The second event that happened was a friend texted me to tell me her family had recently been impacted by a suicide and could I help. In a way, I am becoming more comfortable in my role as a suicide survivor, and it is getting easier to talk about it and share it in a way in which hopefully can help others get through it. Let me tell you, the worst part of this whole experience was the first 6 months, and what helped get me through (besides my family of course) was hearing those who had been on the other side and survived. Because then I knew I could too.
So to all you readers out there, thank you. For sharing this blog with people who you think might need it. It is sad that I had to experience this tragedy, but I am encouraged that I can give a sense hope to others who are going through this loss and understanding to those who are contemplating suicide. Crazy to think that just a little blog on a free website can have such an impact. I think if Mark had seen something like this, or researched suicide prevention. I know the first step is talking about it, so here I am… talking about it.
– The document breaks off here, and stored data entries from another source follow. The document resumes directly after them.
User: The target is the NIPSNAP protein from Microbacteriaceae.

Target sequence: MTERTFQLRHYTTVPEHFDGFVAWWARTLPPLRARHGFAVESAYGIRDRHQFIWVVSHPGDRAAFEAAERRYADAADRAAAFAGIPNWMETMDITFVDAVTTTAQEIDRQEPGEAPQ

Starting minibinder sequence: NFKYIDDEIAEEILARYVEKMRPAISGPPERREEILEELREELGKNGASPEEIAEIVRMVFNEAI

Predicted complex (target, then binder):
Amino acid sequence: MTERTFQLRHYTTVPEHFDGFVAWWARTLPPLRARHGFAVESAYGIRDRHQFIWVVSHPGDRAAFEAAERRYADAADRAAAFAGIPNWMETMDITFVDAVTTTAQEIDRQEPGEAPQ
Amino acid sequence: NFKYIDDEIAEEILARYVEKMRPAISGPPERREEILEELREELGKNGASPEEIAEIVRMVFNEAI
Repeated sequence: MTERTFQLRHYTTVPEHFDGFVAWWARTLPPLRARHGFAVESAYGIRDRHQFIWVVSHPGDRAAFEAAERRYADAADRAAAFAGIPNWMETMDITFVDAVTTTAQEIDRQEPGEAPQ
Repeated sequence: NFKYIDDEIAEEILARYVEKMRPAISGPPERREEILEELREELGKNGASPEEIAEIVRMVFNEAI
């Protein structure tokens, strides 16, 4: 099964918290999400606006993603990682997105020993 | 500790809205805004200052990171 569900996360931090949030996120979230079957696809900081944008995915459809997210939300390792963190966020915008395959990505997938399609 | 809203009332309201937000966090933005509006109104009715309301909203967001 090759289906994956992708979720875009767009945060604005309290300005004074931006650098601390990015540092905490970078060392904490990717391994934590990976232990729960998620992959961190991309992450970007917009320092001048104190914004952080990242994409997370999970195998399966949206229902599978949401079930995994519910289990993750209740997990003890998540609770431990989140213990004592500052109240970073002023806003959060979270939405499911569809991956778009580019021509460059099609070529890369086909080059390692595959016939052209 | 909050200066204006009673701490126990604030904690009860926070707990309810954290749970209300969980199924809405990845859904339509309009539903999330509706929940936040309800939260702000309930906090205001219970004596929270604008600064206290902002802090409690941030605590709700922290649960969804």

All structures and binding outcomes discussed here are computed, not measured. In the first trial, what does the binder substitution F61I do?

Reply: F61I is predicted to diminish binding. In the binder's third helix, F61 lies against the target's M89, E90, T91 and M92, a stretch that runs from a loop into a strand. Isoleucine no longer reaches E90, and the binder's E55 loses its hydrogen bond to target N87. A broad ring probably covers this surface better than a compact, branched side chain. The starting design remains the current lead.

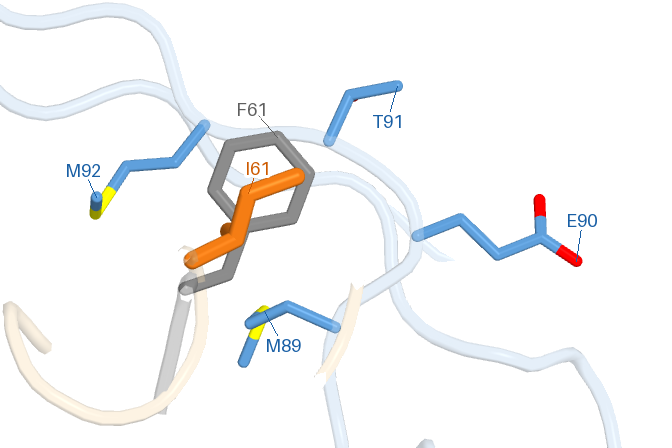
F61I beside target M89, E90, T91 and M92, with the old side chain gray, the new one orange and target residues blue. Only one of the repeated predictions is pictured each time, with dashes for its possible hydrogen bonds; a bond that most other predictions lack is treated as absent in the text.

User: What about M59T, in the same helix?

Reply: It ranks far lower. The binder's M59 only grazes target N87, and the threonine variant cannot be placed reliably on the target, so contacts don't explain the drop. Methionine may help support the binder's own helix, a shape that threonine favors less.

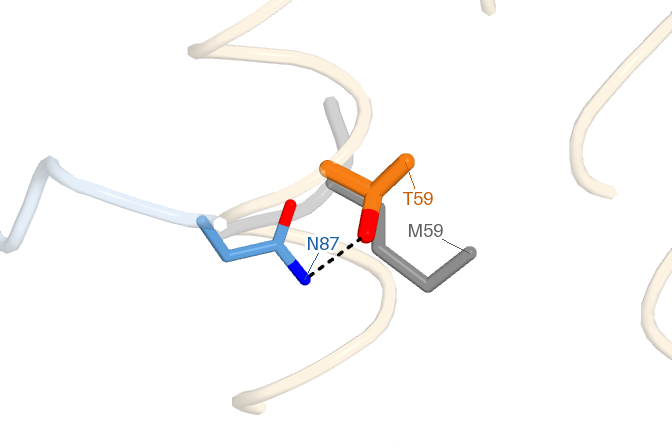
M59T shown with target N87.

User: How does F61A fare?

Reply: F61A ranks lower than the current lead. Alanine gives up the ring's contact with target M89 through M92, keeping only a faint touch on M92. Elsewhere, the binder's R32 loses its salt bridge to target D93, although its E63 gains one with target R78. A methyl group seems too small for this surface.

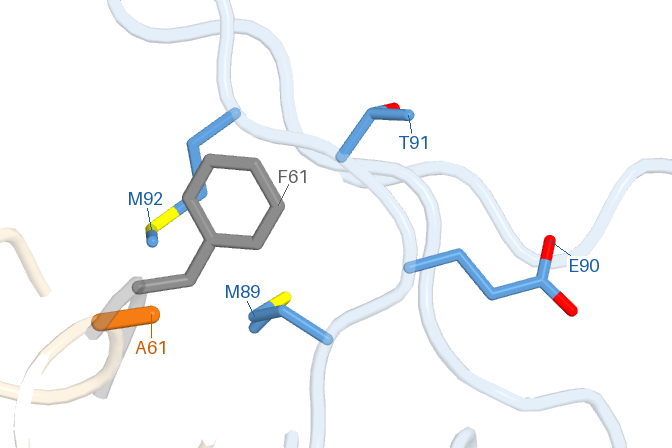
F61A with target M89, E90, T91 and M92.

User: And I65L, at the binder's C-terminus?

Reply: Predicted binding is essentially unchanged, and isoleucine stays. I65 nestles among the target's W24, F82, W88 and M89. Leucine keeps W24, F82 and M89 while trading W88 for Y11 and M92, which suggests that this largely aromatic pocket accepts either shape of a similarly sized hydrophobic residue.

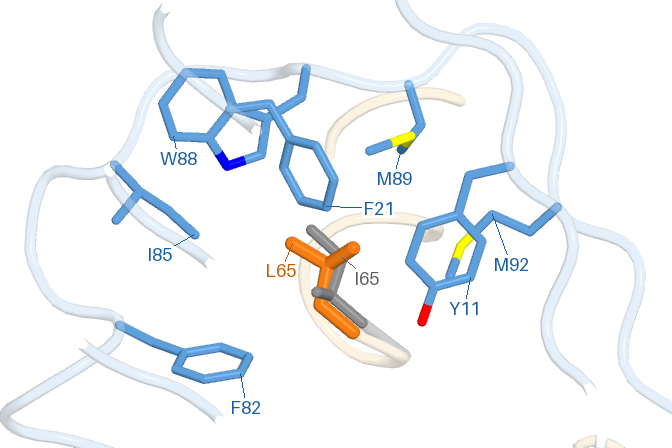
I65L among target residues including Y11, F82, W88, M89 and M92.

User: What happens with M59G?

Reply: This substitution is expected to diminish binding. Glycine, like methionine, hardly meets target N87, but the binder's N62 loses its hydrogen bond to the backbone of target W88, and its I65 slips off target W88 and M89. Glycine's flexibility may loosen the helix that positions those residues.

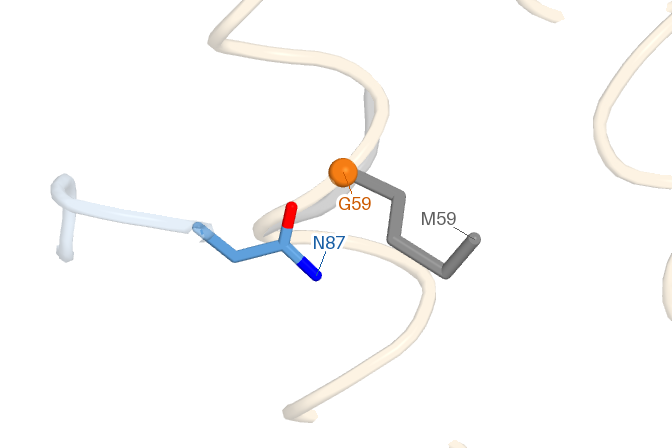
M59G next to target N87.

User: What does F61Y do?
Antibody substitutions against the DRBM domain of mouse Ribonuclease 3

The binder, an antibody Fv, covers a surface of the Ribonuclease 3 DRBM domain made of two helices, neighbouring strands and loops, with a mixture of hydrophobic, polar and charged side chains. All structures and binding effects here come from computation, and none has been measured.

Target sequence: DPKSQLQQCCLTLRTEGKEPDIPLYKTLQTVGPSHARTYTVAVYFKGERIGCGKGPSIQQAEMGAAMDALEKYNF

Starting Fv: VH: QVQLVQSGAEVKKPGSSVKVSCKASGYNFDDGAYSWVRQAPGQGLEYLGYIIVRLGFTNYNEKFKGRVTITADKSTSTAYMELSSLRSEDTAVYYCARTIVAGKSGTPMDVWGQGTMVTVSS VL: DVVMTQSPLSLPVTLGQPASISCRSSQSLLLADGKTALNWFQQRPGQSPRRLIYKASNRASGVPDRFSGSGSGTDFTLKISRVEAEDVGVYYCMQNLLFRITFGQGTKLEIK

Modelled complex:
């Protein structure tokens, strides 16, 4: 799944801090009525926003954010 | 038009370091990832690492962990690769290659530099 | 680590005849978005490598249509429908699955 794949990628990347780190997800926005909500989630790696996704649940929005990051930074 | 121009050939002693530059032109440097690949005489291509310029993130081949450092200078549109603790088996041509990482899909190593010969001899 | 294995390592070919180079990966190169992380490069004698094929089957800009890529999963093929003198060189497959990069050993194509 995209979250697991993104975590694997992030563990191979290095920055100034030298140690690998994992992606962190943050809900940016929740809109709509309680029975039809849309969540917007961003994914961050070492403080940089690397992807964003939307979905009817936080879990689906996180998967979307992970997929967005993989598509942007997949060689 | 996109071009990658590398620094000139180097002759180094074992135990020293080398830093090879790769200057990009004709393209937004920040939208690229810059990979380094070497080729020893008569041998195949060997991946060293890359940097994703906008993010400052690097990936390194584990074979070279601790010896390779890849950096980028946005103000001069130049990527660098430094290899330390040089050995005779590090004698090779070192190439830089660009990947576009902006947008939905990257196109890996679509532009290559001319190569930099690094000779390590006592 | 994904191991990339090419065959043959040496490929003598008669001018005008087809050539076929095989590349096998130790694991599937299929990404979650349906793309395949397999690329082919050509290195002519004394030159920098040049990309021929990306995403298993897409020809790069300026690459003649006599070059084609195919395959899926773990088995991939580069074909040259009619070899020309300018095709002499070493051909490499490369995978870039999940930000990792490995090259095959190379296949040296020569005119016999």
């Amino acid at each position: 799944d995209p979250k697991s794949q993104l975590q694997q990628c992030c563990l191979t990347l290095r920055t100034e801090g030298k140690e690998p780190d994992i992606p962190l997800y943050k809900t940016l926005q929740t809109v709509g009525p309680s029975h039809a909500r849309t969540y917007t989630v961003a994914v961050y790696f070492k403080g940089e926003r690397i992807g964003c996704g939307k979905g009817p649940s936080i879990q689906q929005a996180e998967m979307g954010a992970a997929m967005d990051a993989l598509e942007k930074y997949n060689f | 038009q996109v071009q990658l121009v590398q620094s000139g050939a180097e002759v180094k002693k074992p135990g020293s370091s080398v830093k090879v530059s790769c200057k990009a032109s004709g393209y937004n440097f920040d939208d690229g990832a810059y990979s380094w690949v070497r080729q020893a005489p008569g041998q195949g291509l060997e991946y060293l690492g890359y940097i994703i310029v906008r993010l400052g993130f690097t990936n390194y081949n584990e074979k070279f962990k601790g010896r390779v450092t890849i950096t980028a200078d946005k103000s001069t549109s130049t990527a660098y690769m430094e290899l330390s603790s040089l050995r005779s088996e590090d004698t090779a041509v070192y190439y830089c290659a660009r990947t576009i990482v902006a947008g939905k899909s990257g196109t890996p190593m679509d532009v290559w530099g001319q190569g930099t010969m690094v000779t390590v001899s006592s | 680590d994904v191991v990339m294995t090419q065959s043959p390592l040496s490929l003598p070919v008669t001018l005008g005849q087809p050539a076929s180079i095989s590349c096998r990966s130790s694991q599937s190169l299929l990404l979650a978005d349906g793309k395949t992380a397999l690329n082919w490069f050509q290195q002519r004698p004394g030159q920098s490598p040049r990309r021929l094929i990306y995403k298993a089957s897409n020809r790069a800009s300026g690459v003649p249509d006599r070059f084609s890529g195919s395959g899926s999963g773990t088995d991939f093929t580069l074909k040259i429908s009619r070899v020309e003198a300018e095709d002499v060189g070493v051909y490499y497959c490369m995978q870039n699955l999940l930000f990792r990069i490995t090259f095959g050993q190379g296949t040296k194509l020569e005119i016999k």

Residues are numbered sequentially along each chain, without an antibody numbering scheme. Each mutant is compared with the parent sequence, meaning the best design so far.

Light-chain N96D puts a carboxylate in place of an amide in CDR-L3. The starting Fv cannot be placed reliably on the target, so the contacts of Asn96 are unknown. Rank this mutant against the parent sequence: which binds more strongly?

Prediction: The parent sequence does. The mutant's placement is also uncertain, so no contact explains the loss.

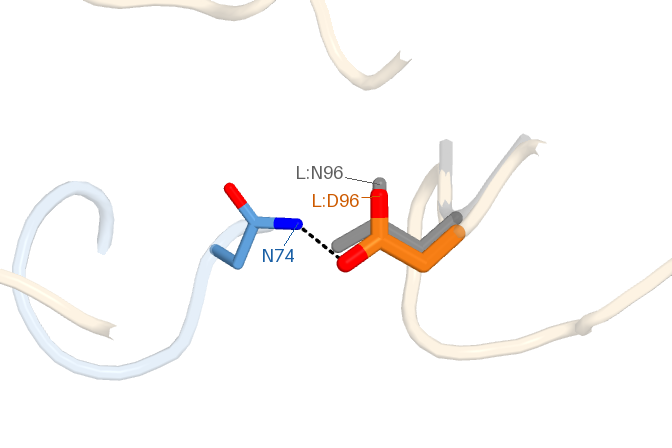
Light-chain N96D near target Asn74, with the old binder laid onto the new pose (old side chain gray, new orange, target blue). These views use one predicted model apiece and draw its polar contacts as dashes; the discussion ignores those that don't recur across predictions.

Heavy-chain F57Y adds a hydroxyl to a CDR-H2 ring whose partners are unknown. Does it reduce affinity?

Christmas has come and gone… our second without Mark. I have a feeling a lot of these milestone will always be referred to in terms of Mark’s death. It’s sad that is how we measure time now… before and after. This year was so much better than I anticipated. We had a nice Christmas Eve with my family. Then I started a new Christmas tradition of taking the kids downtown on Christmas day. Nothing was open, but the kids were happy to order room service (our first time!) and swim in the hotel pool followed by a movie in bed 🙂 All in all, I would say it was a successful Winter Break. That being said, after 2 weeks of a broken schedule, too many sleepovers and too few rules, I was about at my limit today. It’s not the kids, they are fine. I just was done with break… ready to get back to our routine and my (mostly) well-behaved children. It is days like today when I REALLY wish Mark was here so I could “tag him in” and have an hour of peace to myself. Some days it just feels like the responsibility of these kids, this house, this life is overwhelming. But I take a few deep breathes, take a moment RIGHT NOW to listen to the quiet house, pick out which oils I will diffuse in my room tonight to help me chill out, when I realize how LUCKY I am. I am here. For all of it. Every little bit (even the annoying stuff) that Mark is missing, I am not. These 3 kids are amazing. Not because of me (okay, maybe a little 😉 ) but because they can appreciate things in a way no kid should ever have to. I can honestly say I am looking forward to what 2015 has in store. Because I am going in with an open mind and an open heart. I am thankful and I am blessed with all that I have and I will continue to choose to remember Mark and love him with a huge part of my heart, but allow myself to move forward into this new life and all the possibilities it holds for me and the kids. And most of all, I will continue to chose to focus on the positive and work on being happy, for my sake and the sake of my kids. We deserve happiness, but nobody can give it to us except ourselves. Happy New Year… may it be full of happiness, health and lots of love.